▶ _Exercise requirements_
Every line of the data that includes "PqqD" should be copied out.

▶ _Provided data_
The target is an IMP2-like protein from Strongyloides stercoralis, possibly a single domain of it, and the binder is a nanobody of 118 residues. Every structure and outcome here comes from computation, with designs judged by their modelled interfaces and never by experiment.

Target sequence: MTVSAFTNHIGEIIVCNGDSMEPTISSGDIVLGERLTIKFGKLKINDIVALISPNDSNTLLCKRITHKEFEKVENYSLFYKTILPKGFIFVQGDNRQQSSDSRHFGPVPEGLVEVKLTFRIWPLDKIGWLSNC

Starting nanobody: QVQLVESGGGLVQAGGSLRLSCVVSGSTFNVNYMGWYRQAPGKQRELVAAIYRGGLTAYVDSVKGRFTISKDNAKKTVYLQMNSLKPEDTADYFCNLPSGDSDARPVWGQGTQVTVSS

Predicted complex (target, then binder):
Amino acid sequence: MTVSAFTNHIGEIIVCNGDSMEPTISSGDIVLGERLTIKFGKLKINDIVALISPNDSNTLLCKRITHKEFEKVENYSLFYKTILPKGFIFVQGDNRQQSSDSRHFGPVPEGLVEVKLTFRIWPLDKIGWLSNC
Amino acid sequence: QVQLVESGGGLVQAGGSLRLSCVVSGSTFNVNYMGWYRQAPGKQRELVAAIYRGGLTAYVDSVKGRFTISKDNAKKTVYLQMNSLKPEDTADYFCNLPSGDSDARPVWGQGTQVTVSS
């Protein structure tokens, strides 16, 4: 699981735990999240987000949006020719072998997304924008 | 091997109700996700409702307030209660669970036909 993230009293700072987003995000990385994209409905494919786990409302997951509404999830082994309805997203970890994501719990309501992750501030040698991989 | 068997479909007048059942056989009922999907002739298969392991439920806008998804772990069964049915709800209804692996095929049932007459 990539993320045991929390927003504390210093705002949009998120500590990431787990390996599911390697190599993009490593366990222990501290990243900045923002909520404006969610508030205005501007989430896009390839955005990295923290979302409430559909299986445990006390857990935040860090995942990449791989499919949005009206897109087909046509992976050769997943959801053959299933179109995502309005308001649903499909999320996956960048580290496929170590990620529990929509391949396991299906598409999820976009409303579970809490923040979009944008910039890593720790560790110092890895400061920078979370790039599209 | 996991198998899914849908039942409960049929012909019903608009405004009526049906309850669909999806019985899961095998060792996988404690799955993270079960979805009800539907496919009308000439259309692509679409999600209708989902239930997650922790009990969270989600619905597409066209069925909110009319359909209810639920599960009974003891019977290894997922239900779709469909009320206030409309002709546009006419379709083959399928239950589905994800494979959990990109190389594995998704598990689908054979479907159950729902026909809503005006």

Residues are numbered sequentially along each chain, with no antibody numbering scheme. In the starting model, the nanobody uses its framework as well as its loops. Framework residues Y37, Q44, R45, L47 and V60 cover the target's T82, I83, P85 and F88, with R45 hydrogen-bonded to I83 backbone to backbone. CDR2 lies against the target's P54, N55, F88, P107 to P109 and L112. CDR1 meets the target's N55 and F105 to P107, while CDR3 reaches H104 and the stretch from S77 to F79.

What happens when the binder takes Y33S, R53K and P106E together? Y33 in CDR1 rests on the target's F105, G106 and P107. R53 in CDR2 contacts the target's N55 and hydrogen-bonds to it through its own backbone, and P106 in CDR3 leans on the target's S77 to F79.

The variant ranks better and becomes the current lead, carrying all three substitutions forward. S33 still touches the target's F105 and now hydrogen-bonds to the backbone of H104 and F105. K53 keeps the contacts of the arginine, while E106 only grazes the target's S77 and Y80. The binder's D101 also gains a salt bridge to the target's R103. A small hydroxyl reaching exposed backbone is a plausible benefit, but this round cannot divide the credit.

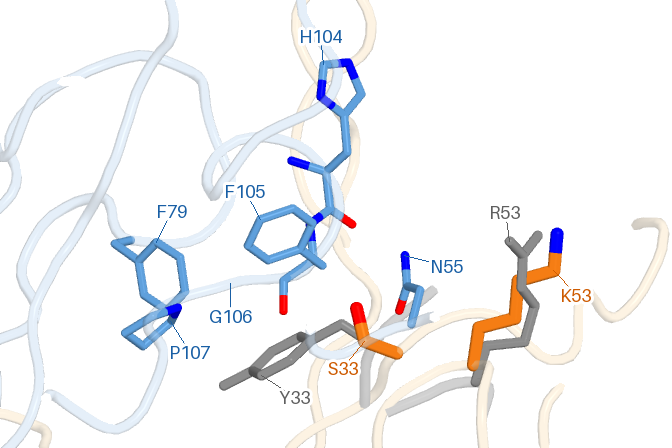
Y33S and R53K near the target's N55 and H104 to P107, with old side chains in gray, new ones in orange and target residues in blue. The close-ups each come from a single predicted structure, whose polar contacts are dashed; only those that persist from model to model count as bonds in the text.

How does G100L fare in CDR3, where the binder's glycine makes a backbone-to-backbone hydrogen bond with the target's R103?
* * *
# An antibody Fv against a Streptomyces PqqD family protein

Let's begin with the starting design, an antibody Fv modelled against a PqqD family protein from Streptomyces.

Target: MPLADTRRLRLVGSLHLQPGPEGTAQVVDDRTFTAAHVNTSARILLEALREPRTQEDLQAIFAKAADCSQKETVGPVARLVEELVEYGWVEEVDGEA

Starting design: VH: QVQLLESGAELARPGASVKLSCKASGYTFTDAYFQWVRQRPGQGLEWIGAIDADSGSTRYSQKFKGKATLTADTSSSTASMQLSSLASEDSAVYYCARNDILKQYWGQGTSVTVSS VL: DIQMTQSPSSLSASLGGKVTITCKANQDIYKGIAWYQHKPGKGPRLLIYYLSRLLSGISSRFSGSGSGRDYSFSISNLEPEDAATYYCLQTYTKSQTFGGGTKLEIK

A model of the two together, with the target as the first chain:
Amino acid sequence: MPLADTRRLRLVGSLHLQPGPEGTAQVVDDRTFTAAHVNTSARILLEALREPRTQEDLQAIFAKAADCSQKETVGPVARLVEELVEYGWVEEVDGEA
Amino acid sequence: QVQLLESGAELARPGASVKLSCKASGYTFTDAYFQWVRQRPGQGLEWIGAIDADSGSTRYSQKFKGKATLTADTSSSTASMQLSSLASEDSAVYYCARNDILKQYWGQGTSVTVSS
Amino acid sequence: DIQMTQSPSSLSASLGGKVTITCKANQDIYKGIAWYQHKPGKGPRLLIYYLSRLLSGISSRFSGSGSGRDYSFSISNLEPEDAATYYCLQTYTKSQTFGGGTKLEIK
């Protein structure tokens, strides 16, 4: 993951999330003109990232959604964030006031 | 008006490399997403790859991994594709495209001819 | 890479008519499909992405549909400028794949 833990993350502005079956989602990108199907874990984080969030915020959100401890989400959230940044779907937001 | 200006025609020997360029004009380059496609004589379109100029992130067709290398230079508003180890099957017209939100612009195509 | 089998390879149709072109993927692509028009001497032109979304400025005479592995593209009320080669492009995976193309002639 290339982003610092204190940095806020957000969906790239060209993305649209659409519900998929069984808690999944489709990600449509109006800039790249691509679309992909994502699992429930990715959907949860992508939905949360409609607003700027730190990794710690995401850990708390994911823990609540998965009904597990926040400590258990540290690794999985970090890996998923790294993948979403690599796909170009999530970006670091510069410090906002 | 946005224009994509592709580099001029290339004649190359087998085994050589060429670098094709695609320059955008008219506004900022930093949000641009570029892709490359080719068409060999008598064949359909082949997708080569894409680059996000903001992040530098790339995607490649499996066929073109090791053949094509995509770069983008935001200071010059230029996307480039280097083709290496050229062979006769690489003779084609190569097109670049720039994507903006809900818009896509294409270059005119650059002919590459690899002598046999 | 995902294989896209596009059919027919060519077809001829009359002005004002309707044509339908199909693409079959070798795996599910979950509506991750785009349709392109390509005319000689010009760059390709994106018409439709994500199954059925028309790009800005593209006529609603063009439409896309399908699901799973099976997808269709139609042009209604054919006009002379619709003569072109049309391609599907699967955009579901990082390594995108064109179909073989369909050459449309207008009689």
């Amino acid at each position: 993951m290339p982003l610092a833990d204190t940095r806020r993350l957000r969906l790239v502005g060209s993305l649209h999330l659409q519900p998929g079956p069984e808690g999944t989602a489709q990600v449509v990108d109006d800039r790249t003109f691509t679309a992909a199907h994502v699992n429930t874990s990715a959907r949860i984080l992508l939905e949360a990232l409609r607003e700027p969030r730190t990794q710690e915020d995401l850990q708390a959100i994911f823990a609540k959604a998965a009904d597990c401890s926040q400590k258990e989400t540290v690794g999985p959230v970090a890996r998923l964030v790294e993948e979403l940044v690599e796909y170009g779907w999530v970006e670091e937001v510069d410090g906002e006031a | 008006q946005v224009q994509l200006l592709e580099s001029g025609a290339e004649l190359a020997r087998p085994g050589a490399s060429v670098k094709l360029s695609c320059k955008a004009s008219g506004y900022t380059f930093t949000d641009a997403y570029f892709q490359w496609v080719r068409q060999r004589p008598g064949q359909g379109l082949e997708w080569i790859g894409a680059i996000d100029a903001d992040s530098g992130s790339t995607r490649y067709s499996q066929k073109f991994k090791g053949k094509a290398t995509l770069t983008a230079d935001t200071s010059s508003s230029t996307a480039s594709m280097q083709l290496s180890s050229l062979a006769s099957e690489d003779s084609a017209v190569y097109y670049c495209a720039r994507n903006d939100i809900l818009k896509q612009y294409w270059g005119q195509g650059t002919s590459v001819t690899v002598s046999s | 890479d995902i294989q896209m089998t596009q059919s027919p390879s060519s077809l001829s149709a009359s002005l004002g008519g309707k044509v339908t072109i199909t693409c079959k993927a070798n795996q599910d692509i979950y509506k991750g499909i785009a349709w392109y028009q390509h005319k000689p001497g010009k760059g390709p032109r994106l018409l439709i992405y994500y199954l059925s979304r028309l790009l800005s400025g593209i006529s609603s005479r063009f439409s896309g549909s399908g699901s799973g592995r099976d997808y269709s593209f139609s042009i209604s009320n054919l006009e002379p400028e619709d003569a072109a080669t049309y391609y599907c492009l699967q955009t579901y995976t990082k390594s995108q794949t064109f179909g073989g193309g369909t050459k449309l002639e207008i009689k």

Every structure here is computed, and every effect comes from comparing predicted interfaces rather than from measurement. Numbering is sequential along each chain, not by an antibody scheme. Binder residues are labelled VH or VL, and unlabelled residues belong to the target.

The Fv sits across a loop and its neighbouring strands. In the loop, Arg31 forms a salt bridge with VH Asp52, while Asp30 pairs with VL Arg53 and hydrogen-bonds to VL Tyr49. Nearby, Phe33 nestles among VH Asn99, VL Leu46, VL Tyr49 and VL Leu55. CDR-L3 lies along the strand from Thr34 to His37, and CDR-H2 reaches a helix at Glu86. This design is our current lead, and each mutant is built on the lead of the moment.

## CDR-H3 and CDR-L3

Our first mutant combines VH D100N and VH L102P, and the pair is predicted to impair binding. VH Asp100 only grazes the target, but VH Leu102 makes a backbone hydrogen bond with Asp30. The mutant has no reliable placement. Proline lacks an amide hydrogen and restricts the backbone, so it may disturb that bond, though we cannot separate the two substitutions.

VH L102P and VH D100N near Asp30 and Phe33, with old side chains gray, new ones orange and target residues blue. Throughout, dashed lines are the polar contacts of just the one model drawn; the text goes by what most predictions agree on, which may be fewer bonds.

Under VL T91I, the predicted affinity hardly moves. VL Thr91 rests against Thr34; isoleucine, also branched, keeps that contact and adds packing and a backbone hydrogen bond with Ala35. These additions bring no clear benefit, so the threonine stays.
--
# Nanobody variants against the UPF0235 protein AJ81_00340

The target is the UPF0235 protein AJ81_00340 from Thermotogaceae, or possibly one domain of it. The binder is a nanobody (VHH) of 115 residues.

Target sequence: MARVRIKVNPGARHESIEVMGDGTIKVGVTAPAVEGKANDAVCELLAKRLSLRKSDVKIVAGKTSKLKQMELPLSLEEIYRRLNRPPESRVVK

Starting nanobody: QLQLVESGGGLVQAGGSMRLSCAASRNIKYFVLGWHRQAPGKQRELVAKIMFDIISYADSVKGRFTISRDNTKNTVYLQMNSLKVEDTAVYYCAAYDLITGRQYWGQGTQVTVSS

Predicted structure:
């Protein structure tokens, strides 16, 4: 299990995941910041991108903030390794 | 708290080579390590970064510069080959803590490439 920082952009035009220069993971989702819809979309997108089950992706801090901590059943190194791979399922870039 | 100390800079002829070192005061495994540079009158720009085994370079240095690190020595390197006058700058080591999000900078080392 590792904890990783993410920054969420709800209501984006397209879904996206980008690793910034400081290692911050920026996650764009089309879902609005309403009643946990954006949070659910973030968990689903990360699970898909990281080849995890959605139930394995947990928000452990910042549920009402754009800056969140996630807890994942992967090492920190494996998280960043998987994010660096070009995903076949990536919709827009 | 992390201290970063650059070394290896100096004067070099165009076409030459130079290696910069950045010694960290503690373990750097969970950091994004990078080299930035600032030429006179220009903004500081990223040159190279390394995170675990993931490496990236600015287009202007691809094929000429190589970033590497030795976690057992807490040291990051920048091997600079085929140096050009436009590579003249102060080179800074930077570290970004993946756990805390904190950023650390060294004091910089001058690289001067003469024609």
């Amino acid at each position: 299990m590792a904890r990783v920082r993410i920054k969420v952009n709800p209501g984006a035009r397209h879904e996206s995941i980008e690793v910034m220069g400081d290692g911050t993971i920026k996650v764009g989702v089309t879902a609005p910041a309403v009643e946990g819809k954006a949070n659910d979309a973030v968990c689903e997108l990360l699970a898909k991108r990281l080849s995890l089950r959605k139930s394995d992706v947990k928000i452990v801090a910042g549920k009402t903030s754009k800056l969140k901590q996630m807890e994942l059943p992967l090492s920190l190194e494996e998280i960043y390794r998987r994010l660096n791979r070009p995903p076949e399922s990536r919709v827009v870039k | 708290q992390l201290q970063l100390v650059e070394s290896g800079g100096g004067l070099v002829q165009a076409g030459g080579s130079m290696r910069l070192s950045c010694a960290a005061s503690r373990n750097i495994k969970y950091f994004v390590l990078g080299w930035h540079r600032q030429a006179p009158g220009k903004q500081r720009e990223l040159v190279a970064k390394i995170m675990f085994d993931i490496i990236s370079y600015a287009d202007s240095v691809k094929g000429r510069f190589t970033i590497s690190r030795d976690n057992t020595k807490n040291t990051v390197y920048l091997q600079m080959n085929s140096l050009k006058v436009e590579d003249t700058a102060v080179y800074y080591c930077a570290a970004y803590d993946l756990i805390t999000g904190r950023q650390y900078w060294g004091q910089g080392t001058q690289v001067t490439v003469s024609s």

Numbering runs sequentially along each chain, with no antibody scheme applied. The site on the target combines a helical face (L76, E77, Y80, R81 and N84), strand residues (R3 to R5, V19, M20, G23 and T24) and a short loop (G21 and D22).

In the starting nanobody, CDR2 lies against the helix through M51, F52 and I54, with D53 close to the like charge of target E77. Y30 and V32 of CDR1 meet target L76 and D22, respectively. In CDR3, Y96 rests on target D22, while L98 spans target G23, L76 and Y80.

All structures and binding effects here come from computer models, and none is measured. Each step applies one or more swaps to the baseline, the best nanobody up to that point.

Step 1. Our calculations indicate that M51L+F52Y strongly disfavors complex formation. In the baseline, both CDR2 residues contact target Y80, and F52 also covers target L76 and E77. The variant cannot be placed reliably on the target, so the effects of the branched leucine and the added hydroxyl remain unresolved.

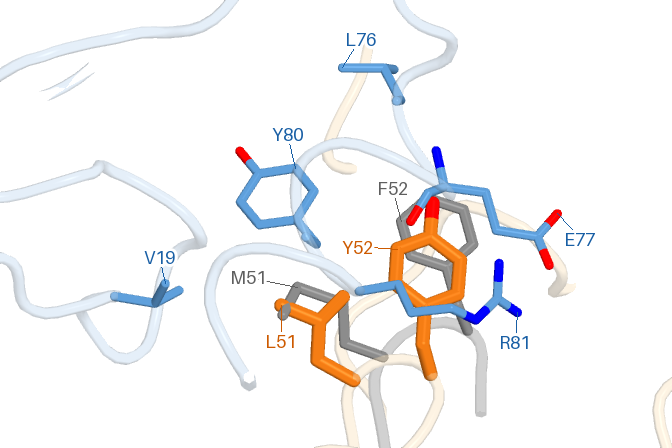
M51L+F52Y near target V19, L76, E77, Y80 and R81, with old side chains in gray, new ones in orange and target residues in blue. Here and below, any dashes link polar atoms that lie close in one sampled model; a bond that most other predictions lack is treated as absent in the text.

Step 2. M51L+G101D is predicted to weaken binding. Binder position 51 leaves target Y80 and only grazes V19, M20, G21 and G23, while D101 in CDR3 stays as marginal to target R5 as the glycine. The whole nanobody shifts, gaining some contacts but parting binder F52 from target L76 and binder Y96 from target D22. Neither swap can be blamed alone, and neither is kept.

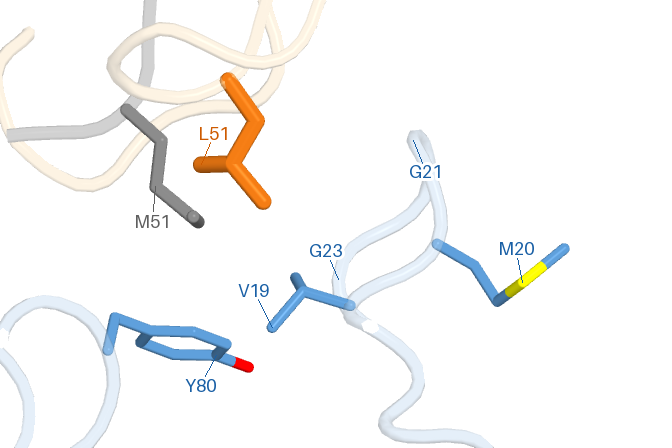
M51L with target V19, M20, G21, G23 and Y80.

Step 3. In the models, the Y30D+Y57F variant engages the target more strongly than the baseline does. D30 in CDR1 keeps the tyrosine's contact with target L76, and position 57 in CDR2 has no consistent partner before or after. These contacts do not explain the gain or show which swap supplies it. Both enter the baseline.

▶ _Result_
# An antibody Fv against a Streptomyces PqqD family protein
Let's begin with the starting design, an antibody Fv modelled against a PqqD family protein from Streptomyces.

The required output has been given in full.